-- Opening Marker --
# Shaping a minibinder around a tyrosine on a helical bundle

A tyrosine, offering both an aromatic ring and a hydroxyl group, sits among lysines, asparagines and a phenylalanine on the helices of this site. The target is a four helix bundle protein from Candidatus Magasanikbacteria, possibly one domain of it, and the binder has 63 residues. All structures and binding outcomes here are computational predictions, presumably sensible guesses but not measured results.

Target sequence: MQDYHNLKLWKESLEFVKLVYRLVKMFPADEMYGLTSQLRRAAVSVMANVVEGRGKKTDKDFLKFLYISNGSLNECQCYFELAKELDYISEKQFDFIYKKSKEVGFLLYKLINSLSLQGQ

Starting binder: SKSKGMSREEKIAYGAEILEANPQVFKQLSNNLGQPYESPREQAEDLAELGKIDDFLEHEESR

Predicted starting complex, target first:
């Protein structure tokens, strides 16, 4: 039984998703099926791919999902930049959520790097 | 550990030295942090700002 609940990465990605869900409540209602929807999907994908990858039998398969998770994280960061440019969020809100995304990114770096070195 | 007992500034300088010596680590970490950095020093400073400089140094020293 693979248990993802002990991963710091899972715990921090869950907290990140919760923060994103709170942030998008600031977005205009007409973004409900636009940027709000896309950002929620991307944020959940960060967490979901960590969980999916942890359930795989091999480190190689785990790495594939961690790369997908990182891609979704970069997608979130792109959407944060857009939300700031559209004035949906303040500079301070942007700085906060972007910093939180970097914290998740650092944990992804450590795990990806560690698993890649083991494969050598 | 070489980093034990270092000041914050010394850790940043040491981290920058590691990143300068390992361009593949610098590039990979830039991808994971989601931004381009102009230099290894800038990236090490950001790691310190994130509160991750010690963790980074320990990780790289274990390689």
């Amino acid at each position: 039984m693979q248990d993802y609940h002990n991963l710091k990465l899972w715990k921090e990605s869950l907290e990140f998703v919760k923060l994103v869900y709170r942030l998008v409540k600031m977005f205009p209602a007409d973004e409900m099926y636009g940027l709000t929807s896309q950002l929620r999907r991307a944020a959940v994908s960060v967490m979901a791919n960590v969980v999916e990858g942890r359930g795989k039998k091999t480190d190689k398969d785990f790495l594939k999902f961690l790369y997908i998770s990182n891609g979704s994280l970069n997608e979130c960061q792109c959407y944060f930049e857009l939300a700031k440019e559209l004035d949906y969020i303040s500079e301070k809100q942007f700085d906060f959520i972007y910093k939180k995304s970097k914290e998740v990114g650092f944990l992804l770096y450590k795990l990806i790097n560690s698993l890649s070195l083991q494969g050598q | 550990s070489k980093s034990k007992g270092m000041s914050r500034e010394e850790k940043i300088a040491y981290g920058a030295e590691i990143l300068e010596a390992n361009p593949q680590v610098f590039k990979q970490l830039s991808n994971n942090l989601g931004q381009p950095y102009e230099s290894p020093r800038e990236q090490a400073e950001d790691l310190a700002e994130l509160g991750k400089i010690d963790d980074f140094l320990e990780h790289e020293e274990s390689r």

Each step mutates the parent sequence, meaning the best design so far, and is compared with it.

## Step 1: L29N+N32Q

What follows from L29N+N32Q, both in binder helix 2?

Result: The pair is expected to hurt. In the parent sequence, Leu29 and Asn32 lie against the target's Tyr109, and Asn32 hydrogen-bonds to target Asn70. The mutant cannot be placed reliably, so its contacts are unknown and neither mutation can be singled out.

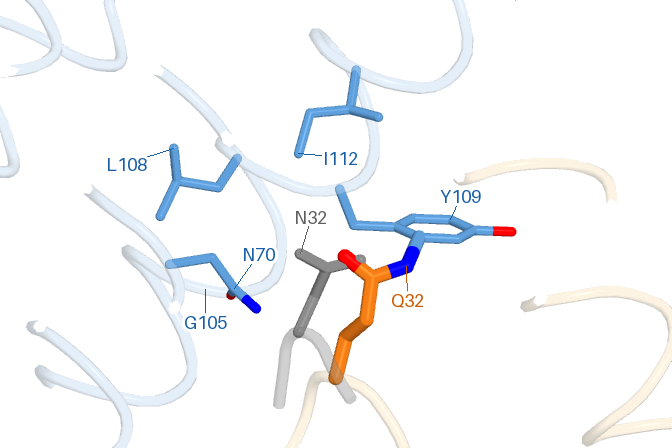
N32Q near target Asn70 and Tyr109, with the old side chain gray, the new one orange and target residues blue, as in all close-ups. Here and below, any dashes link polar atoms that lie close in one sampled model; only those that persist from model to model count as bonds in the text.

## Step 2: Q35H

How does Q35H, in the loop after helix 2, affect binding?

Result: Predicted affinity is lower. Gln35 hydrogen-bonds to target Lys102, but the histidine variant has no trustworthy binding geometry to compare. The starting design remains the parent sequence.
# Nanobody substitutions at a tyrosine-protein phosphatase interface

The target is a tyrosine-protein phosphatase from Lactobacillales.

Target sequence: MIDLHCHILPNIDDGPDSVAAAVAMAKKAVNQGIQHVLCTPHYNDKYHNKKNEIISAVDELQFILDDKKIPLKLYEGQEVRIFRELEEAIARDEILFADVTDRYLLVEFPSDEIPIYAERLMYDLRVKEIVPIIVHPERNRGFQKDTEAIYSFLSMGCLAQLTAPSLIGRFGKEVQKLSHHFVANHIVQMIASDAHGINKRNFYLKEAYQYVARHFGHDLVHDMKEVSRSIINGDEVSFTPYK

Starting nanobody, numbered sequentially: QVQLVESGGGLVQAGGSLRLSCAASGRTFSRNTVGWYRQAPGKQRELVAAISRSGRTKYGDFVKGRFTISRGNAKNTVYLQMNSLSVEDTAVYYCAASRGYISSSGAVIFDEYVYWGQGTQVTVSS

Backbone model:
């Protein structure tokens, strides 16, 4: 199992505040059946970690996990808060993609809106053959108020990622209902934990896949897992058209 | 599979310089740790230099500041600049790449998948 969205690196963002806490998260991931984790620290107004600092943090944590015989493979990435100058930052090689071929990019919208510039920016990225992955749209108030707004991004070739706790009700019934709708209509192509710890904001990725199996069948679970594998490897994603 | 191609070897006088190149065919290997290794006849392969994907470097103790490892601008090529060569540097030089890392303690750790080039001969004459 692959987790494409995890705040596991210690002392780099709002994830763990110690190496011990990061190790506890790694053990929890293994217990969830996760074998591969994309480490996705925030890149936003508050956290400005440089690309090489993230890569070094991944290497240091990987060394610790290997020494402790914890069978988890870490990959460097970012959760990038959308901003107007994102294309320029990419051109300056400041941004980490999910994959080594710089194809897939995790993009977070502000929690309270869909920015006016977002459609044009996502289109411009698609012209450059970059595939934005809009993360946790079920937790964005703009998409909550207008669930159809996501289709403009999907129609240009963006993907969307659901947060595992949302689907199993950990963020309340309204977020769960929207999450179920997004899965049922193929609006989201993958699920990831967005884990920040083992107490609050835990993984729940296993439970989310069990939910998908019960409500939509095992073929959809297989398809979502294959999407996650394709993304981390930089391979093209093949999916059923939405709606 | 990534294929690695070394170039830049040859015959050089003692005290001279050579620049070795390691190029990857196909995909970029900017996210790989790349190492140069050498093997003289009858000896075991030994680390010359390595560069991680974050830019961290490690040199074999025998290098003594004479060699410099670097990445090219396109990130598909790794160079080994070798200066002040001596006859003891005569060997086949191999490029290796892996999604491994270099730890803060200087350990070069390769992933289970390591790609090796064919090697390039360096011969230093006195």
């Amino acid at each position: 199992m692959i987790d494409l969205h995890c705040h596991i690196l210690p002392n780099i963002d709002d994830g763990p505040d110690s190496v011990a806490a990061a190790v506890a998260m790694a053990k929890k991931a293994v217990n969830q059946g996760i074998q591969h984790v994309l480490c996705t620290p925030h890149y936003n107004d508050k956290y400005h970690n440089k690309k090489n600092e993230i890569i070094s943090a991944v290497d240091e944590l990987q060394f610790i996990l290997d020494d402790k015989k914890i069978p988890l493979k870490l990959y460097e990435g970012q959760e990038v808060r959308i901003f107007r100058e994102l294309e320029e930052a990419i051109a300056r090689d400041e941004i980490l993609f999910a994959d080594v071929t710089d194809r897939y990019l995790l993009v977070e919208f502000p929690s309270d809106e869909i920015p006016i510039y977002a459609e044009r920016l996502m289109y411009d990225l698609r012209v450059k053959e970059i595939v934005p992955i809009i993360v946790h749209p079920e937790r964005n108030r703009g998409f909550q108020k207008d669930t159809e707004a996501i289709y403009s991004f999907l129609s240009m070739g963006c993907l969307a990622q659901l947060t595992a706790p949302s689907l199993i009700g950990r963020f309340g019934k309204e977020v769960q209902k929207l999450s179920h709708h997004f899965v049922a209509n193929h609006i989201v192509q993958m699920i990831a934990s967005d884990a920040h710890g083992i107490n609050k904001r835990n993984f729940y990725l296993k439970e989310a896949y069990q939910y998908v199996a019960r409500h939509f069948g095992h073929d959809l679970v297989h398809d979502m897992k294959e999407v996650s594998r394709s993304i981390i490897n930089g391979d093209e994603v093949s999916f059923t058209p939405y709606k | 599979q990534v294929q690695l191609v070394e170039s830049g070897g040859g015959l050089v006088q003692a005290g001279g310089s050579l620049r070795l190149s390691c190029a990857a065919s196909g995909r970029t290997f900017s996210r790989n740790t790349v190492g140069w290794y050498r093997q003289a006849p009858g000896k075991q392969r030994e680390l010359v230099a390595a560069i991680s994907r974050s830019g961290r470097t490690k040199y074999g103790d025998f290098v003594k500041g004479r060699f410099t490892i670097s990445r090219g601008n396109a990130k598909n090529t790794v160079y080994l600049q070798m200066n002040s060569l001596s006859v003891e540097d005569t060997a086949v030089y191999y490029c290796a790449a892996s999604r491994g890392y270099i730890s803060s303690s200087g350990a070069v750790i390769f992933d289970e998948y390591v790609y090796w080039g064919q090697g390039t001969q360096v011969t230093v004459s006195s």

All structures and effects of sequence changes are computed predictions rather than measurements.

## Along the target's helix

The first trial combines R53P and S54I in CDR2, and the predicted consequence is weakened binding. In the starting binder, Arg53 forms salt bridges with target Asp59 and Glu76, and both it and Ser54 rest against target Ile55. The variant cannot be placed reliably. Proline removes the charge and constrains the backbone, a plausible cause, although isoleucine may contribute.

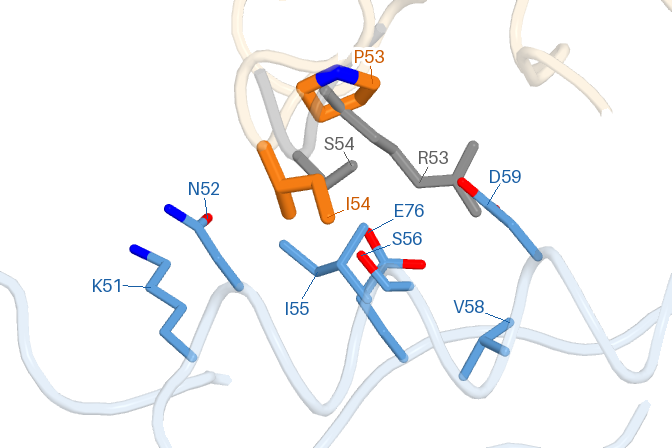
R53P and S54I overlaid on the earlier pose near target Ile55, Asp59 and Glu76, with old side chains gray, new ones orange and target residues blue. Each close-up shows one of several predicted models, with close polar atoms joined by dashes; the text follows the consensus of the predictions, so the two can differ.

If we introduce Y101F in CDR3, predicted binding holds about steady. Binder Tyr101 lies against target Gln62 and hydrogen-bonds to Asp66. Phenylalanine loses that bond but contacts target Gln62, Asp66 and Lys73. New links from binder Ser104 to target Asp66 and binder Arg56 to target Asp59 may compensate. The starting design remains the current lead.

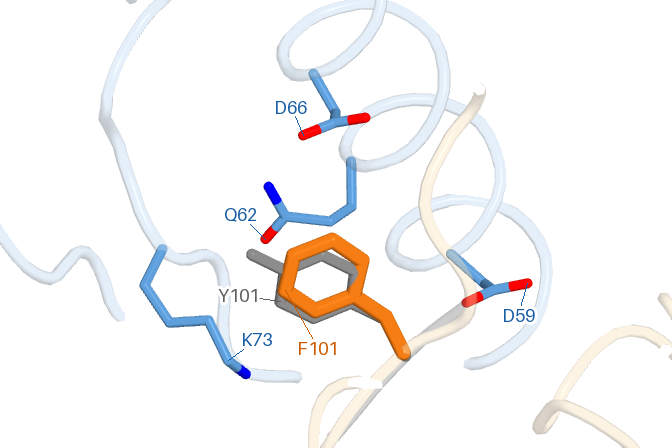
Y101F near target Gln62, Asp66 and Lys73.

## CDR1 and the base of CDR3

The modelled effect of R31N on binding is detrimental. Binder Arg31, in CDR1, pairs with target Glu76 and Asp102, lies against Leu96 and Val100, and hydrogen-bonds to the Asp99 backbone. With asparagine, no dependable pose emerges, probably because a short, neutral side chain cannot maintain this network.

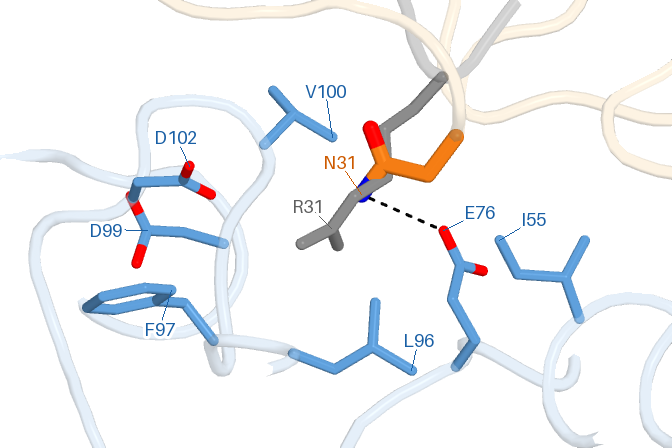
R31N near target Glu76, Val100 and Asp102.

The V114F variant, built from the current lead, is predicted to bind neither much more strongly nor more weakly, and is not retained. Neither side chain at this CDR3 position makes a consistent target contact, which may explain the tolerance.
-- Closing Marker --
**WHAT THE EXERCISE ASKS**
Between the first line of the entries above and the line with "A tyrosine, offering", both included, copy every line exactly and nothing outside that range.

**OUTPUT OF THE TASK**
# Shaping a minibinder around a tyrosine on a helical bundle

A tyrosine, offering both an aromatic ring and a hydroxyl group, sits among lysines, asparagines and a phenylalanine on the helices of this site. The target is a four helix bundle protein from Candidatus Magasanikbacteria, possibly one domain of it, and the binder has 63 residues. All structures and binding outcomes here are computational predictions, presumably sensible guesses but not measured results.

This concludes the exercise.